A comparison of locally analytic group cohomology and Lie algebra cohomology for p-adic Lie groups

TL;DR

This paper provides a new proof and generalization of Lazard's comparison theorem, establishing an isomorphism between locally analytic group cohomology and Lie algebra cohomology for p-adic Lie groups using formal group laws.

Contribution

It introduces a novel proof independent of Lazard's original approach and extends the comparison to broader classes of p-adic Lie groups.

Findings

The Lazard morphism is an isomorphism for an open subgroup of G.

The proof employs formal group law theory.

The result applies to K-Lie groups over finite extensions of p-adic numbers.

Abstract

The main result of this work is a new proof and generalization of Lazard's comparison theorem of locally analytic group cohomology with Lie algebra cohomology for K-Lie groups, where K is a finite extension of the p-adic numbers.
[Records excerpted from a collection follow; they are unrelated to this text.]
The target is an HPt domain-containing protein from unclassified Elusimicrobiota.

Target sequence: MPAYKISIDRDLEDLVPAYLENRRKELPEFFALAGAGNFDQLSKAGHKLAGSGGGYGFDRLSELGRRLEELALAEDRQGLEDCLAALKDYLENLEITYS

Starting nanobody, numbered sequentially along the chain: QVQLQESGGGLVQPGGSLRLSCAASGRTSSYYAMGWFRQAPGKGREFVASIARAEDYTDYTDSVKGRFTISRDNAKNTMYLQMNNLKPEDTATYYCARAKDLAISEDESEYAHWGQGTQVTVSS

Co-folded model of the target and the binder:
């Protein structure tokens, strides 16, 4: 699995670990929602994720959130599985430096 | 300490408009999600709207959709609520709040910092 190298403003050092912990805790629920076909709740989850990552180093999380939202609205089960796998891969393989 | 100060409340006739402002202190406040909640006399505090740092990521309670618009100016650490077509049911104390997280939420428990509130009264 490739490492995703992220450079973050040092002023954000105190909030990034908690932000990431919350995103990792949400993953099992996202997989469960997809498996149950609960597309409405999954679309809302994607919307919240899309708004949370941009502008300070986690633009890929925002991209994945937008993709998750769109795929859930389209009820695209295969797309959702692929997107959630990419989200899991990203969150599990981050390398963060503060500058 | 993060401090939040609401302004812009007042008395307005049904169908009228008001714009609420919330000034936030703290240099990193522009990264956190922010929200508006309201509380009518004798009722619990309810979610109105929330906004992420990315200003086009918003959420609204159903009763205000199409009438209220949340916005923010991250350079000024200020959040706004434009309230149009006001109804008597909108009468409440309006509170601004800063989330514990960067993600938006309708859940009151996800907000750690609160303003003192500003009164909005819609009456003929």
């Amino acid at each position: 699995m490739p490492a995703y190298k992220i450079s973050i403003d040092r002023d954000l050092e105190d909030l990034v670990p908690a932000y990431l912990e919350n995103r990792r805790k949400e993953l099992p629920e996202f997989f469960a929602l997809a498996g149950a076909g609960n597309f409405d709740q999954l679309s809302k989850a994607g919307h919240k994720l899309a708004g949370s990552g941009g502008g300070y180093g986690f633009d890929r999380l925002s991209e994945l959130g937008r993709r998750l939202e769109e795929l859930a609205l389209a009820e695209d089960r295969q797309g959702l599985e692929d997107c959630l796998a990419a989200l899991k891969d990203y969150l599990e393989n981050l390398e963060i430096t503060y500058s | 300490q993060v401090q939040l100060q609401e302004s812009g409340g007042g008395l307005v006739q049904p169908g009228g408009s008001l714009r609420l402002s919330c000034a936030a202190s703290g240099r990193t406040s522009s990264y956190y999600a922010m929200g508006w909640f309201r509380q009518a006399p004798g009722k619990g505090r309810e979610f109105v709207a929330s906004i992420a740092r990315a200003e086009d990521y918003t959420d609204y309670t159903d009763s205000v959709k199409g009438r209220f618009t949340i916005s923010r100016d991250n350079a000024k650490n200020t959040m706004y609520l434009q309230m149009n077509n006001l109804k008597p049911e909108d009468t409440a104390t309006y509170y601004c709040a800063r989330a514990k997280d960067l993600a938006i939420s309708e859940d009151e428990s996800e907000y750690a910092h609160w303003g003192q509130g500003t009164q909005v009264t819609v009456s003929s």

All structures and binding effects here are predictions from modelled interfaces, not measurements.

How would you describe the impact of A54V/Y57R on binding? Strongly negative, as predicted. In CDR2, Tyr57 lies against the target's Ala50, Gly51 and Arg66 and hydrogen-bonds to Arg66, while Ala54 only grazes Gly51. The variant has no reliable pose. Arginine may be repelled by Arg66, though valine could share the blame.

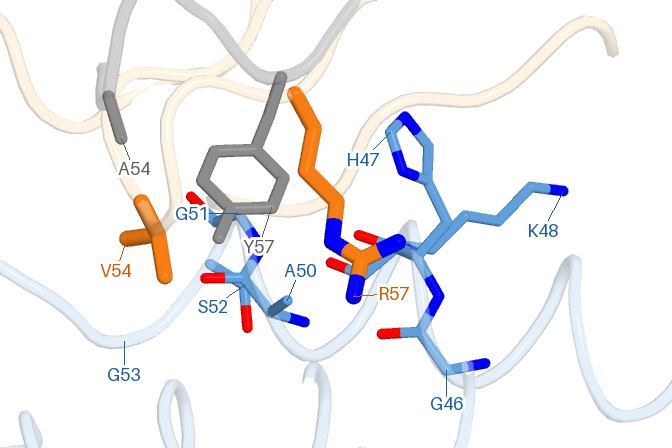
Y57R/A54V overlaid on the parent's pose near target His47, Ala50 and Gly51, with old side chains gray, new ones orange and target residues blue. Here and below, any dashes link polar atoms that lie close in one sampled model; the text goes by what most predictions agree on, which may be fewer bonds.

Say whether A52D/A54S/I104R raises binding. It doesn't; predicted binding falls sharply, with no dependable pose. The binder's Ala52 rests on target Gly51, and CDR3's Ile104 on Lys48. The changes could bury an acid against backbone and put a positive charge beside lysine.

We show the following theorem: Let K be a finite extension of the p-adic numbers and let G be a K-Lie group. Then there exists an open subgroup U of G such that the Lazard morphism, which is induced by differentiating cochains, is an isomorphism. The proof of this theorem is independent of the proof of Lazard's comparison result. Our strategy to prove the comparison isomorphism between locally analytic group cohomology and Lie algebra cohomology uses the theory of formal group laws. And in a second step we consider standard groups.